晨光落在陶罐口沿上的时候,胡夭夭看见了那颗牙齿的全貌。
很小。比她的小指尖还小一圈,尖尖的、微微弯着弧度,泛着陈年乳白色在光里折出细碎的光。它在罐底的红绳结里被托着。绳是细麻编的,打了一个极小的盘扣,扣眼刚好穿过牙根处那道天然的小孔——像有人仔仔细细地把它穿起来,穿了好久好久才穿过去。
玄寂举着陶罐站在窗台前没动,晨光把他握着罐底的手指照得透亮。她走过去两步站定,没有凑太近,隔着一拳的距离一起低头看着那颗在罐底安静躺着的乳白色小东西。

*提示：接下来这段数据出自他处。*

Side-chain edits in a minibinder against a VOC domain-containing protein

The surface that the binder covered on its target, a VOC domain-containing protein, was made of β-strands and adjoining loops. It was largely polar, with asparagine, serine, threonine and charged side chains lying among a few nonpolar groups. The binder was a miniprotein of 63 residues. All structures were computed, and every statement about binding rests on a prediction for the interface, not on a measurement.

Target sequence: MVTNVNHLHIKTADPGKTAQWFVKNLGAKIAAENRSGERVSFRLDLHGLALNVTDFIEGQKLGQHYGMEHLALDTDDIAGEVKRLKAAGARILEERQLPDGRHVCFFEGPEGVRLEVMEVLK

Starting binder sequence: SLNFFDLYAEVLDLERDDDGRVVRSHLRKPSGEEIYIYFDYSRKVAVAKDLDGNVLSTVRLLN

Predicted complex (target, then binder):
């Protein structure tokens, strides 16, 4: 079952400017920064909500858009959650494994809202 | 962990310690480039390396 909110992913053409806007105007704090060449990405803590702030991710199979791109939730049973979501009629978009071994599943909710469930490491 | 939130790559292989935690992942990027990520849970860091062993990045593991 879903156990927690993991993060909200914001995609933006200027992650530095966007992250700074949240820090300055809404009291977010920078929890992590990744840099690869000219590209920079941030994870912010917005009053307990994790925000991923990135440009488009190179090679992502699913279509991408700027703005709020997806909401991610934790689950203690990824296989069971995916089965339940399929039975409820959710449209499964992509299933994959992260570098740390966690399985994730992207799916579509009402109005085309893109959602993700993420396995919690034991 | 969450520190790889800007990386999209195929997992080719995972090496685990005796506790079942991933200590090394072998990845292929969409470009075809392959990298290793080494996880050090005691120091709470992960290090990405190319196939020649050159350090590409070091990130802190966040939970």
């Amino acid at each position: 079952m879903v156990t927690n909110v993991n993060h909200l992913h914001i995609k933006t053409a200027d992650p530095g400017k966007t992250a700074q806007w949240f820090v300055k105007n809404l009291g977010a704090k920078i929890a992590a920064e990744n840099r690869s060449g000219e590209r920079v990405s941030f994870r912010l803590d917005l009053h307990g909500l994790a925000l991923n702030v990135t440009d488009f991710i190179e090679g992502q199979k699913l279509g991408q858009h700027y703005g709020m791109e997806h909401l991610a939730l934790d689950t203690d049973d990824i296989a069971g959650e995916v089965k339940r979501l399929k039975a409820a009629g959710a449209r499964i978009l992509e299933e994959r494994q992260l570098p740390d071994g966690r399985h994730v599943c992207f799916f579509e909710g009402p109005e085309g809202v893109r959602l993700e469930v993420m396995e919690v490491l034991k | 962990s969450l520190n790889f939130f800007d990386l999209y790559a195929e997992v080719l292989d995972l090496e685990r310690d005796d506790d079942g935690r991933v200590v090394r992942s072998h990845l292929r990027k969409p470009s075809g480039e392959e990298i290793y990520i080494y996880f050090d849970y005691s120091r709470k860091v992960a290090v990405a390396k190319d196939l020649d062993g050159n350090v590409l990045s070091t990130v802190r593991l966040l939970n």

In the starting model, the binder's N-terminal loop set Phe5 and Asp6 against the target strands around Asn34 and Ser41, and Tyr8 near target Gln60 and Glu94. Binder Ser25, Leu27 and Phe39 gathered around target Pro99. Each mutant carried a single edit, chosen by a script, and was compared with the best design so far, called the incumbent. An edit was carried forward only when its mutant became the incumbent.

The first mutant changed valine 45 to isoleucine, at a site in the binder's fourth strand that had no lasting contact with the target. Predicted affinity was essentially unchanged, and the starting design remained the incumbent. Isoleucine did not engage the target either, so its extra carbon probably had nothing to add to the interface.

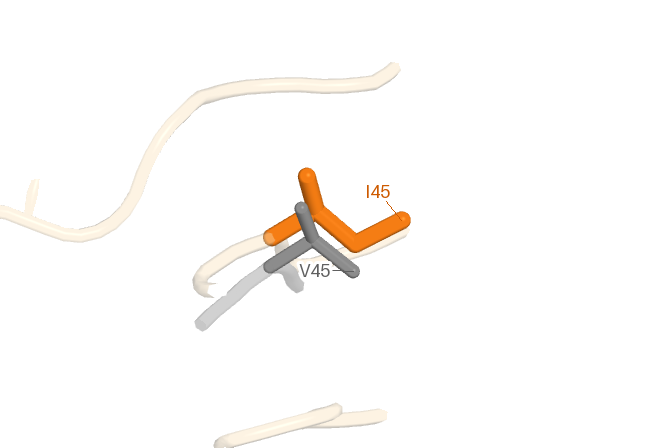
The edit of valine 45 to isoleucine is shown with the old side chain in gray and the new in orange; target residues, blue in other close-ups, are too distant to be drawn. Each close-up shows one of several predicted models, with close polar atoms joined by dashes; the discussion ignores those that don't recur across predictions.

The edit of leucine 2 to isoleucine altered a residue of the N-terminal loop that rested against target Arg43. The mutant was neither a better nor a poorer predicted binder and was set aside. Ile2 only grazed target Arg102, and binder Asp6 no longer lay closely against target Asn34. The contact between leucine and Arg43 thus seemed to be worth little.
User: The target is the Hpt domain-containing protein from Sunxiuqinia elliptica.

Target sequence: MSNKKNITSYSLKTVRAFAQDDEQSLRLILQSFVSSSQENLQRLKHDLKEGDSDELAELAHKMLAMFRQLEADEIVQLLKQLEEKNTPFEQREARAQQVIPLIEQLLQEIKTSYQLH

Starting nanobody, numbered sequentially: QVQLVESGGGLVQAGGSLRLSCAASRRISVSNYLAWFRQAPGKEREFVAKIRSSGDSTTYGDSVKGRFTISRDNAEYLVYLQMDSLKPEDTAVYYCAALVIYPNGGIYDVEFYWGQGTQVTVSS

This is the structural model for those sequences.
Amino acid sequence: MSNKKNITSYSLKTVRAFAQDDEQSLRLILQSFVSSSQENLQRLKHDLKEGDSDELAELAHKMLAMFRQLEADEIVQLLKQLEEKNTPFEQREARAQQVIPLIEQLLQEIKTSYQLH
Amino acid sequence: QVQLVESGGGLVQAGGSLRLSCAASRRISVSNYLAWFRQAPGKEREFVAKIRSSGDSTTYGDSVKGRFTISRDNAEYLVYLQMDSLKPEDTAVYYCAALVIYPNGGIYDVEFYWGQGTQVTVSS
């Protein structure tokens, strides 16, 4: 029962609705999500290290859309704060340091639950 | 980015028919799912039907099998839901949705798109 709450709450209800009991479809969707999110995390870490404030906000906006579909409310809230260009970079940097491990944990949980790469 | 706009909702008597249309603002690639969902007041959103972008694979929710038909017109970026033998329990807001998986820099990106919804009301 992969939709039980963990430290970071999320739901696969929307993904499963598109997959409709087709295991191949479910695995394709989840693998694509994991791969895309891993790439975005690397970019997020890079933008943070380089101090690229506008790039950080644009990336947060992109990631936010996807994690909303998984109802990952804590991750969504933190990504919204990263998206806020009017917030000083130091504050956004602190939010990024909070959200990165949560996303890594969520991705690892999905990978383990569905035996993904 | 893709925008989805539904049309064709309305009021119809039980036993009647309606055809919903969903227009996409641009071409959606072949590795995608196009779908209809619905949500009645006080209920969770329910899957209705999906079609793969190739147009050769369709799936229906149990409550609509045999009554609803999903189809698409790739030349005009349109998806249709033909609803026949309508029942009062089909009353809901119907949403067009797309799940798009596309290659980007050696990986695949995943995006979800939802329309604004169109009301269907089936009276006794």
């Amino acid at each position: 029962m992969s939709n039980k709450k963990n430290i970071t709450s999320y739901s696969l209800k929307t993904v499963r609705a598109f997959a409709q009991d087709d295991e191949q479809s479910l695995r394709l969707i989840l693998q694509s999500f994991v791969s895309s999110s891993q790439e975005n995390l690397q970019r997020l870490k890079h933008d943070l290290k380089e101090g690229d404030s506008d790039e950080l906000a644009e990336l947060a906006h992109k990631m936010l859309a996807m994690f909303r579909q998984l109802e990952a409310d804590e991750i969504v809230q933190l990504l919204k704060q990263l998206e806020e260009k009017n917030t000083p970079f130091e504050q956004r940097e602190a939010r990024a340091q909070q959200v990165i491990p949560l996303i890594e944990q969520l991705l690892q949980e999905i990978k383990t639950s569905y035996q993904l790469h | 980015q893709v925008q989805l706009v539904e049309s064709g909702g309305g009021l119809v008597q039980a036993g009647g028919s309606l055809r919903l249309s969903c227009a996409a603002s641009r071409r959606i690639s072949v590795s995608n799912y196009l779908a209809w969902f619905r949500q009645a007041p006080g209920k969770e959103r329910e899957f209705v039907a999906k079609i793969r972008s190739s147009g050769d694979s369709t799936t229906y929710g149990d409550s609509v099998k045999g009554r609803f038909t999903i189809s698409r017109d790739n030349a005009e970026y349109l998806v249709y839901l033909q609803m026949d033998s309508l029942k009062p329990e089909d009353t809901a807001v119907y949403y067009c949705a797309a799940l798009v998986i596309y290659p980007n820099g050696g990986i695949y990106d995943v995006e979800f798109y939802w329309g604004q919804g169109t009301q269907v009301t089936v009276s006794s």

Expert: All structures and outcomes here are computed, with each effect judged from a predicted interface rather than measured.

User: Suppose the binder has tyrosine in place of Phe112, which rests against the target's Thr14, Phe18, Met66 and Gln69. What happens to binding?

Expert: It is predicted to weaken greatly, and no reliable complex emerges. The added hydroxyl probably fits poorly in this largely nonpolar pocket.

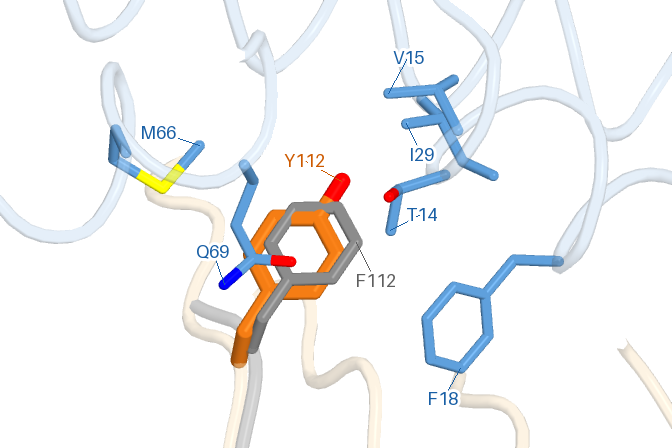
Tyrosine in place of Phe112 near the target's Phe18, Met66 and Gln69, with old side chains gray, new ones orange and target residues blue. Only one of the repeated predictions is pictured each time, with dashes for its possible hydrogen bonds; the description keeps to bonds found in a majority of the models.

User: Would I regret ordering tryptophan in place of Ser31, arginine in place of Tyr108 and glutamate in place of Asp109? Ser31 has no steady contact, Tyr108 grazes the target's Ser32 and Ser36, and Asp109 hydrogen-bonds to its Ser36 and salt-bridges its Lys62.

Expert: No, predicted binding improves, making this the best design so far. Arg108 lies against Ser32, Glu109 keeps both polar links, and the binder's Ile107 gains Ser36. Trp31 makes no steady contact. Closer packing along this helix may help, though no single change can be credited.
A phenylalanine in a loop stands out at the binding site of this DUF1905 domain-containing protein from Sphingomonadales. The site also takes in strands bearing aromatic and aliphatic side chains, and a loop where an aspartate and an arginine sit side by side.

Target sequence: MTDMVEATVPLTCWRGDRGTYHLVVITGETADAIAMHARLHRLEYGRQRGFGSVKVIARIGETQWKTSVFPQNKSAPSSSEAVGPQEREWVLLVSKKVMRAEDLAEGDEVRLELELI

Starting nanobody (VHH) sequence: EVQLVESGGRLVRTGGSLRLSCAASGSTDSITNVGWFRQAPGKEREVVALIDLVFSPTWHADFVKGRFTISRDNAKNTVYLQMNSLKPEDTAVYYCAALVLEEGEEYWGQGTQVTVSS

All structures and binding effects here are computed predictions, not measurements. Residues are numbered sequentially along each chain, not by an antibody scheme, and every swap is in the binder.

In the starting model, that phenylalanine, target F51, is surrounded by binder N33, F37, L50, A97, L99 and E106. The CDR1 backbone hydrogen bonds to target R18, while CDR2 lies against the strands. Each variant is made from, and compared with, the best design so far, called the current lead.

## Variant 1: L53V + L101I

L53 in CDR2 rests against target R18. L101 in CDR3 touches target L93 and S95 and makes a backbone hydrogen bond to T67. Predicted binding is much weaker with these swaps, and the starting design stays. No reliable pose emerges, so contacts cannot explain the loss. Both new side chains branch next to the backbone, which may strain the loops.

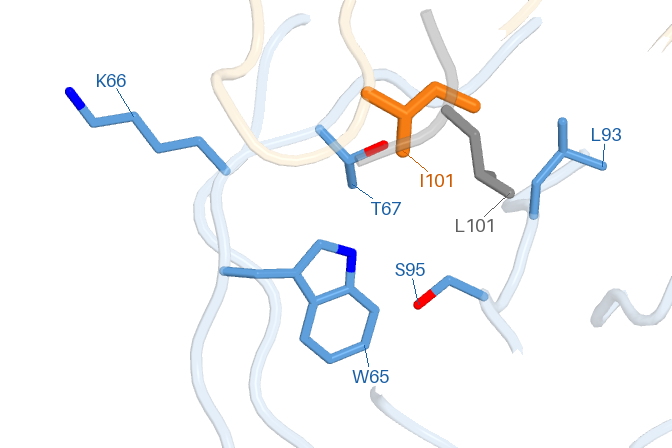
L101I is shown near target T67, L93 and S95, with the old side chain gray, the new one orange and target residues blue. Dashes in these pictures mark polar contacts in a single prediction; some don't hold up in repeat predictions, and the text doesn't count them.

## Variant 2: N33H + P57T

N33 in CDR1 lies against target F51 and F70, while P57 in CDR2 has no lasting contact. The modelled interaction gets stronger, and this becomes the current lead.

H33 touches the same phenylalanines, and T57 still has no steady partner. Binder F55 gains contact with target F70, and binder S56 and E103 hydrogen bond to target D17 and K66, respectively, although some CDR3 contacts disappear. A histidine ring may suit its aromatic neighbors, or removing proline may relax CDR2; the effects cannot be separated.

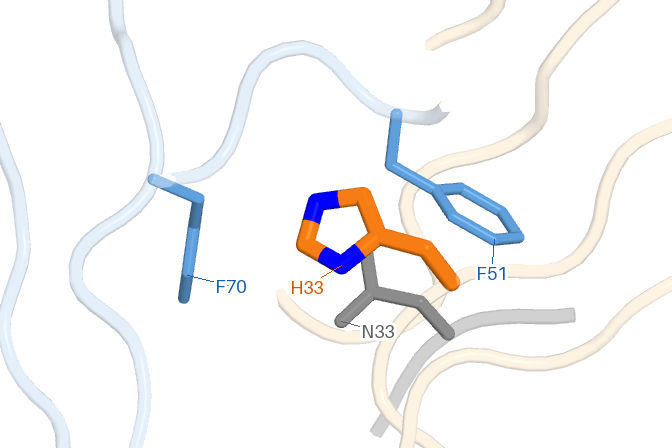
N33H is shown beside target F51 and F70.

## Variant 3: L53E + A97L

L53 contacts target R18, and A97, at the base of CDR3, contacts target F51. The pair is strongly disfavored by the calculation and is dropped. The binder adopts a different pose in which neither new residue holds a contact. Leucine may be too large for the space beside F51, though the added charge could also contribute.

她看着那颗牙齿,看了很长一会儿才开口:“……你怎么知道是我的。”
“狐狸的牙。”他停了一下,“九百年的狐狸。这颗是乳牙。换牙期留下来的。”
“你连狐狸换牙都知道?”
“昨天翻到一本《灵山草木禽兽志》,里面有一页写了赤狐的习性。”他说到这儿的时候手指在罐沿上轻轻动了一下,“换牙期在出生后半年左右。如果它把换下来的乳牙留着,通常是——”
他停住了。
胡夭歪头看他:“通常是什么?”
“……留给很重要的人。”
阳光从窗棂斜照进来,正好落在两个人之间的空气里。她和他在那道光里对视了一息,然后她伸手——轻轻从罐子里把那颗牙拈了起来。牙比她想象中更轻,穿过它小孔的麻绳在她指尖荡了一下。她把它举到晨光里,透过薄薄的釉质看见光线从牙体内部渗出来,像一小块被磨薄了的贝壳。
她看了一会儿,然后把它放回罐子里,盖好罐盖,把小罐子重新放回窗台上兰草旁边。“你刚才说——狐狸换牙期在出生后半年左右。”
“嗯。”
“那你觉得——我换牙的时候,是谁帮我收着这颗牙的?”
玄寂看着她放回罐子里的那颗牙,过了几息才回答:“……你自己收着的。”
“然后呢?”
“然后你把收着的东西——放了九百年,等一个人来开。”
她抬起头来看着他。晨光正好把他眉心的那道裂痕照得分明,像一道旧瓷上被反复摩挲过的缝隙。
“那你来了。”她说,“你开了。”
他没有接话。窗台上那颗牙躺在罐底,麻绳的红在青白色的釉面和晨光之间像一小段还没干透的线。
那天白天玄寂把那只小罐子从窗台拿了下来,放进了书案底下的抽屉里,和那卷旧画册并排放着。他没有合上罐盖,敞着口让它待在抽屉里。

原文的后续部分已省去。